Sergio López Ayllón y Javier Martín Reyes
La azarosa evolución del sistema electoral mexicano generó un peculiar diseño institucional. La organización de las elecciones quedó en manos de un órgano constitucional autónomo, el Instituto Nacional Electoral (INE). Y, para garantizar tanto derechos políticos como la constitucionalidad de sus actuaciones, se creó una jurisdicción especializada cuya última instancia es la Sala Superior del Tribunal Electoral del Poder Judicial de la Federación (TEPJF), una “corte suprema” en materia electoral.
Este diseño tiene sus pros y sus contras. Una jurisdicción separada de la ordinaria puede ser una buena idea para generar certidumbre en las reglas del juego. Pero también sucede que, justamente por su carácter especializado, estos tribunales pueden ser poco deferentes y caer en la tentación de suplantar las decisiones del órgano técnico. Si a ello sumamos que la materia electoral es el lugar de encuentro privilegiado entre el derecho y la política, la tentación de decidir con base en razones políticas (y no jurídicas) es mayor.

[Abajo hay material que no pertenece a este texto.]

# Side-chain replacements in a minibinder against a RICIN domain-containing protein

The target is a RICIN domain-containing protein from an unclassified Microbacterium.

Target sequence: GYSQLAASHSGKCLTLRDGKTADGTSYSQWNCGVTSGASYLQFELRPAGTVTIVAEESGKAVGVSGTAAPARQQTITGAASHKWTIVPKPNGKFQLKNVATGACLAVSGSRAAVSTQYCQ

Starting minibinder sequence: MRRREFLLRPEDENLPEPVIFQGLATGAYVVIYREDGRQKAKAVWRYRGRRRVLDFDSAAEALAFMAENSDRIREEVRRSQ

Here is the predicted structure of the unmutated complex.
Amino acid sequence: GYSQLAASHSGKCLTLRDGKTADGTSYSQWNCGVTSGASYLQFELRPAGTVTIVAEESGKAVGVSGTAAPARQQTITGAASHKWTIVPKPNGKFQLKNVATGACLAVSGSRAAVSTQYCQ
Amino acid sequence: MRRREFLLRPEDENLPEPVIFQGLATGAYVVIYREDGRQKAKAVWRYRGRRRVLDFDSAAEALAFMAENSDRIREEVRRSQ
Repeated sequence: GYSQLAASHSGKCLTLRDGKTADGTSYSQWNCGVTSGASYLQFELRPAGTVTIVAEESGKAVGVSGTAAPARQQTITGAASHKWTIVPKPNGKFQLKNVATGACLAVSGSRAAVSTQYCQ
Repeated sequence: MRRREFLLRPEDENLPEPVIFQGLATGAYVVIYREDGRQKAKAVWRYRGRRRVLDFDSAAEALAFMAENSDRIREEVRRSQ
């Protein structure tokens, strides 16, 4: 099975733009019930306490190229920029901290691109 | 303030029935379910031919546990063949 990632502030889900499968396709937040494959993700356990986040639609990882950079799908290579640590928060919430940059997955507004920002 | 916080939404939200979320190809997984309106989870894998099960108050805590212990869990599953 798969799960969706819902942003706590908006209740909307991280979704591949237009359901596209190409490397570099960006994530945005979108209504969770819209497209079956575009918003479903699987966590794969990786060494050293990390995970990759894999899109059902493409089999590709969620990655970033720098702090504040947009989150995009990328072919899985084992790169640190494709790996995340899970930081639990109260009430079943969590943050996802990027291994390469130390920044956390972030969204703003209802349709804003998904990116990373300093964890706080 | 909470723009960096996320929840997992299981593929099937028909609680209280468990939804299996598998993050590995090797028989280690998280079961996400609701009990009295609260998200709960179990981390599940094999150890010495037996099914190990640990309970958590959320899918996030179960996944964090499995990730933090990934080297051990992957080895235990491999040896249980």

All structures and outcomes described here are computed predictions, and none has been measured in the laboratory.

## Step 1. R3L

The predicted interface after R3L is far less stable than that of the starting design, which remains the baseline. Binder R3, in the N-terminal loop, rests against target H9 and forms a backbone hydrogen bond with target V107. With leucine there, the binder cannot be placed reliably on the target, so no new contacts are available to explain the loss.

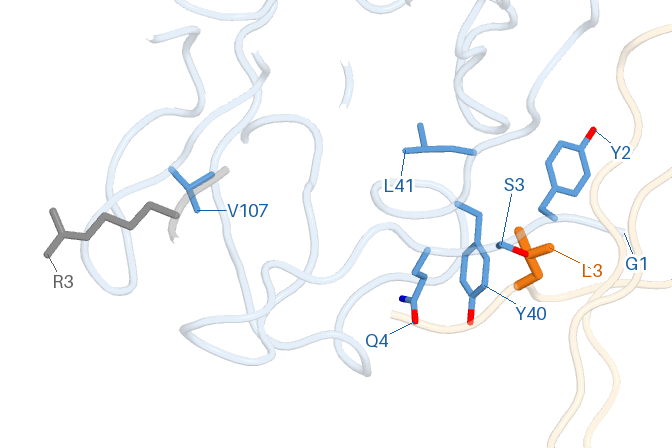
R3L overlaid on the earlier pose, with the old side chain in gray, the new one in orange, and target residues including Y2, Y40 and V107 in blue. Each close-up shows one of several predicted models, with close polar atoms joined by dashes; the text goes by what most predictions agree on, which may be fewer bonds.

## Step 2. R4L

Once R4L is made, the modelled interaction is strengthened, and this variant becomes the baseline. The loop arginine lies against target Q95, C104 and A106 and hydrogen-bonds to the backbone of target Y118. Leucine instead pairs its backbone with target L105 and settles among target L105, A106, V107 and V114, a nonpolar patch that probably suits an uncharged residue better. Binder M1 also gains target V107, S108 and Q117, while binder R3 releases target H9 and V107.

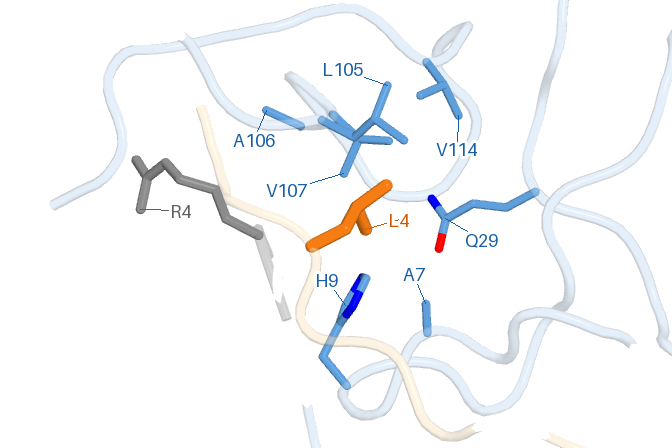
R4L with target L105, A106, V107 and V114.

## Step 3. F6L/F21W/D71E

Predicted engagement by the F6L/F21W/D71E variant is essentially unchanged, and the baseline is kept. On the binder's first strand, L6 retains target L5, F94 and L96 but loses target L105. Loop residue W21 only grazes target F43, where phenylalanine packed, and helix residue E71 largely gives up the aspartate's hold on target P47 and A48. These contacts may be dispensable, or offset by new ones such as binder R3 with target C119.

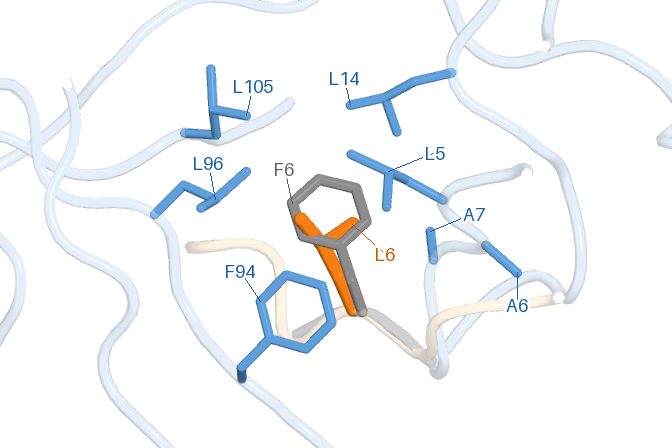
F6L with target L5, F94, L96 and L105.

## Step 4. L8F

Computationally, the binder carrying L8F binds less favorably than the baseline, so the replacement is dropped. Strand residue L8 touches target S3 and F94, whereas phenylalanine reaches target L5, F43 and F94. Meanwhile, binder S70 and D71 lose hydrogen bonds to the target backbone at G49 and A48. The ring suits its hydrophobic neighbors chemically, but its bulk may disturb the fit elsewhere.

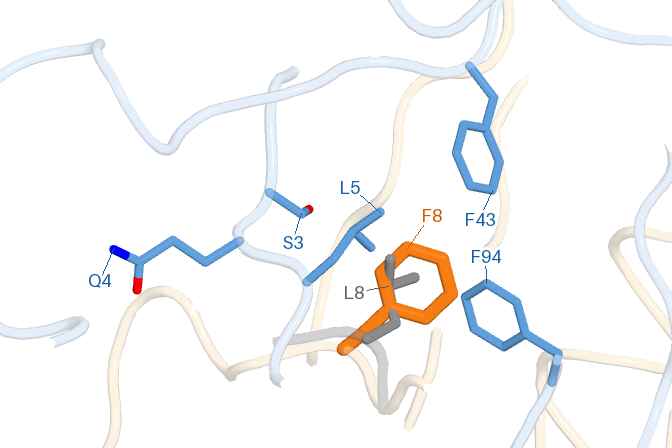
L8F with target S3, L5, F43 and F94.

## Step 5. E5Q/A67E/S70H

La historia del TEPJF ilustra bien estas tensiones. Así lo han documentado dos obras académicas: Democracia sin garantes (2009) que muestra cómo los jueces electorales pusieron en jaque aspectos medulares de la reforma constitucional de 2007 (http://ru.juridicas.unam.mx/xmlui/handle/123456789/11589), mientras que La (in)justicia electoral a examen (2016) puso la lupa en sentencias que debilitaron y pusieron en riesgo al entramado electoral (http://ru.juridicas.unam.mx/xmlui/handle/123456789/13132).
Lamentablemente, la situación se ha agravado durante los últimos años. A partir de la integración de 2016, la Sala Superior ha dictado sentencias insostenibles en términos jurídicos y que —por casualidad o causalidad— suelen beneficiar a los partidos mayoritarios. Así, la justicia electoral se ha comportado como agente del poder en turno.
Los jueces electorales que subieron a El Bronco a la boleta, que se negaron a anular la elección de Coahuila y que echaron por tierra los lineamientos de cancha pareja son los mismos que, después de la elección de 2018, invalidaron la multa millonaria del #Morenagate, que han permitido la intervención de López Obrador en las elecciones, que fueron incapaces de definir con claridad las reglas de paridad de género y que aplicaron criterios inconsistentes para dejar fuera a México Libre y para otorgar el registro a los nuevos aliados de Morena.
Lo más preocupante es, sin duda, el futuro. En 2021 tendremos el proceso electoral más grande en la historia de la democracia mexicana. Y, por desgracia, llegaremos a esta cita con un Tribunal Electoral en el que la línea política ha desplazado a la racionalidad jurídica. Si no se corrige el rumbo, podríamos estar en el umbral de un desastre electoral de proporciones mayúsculas.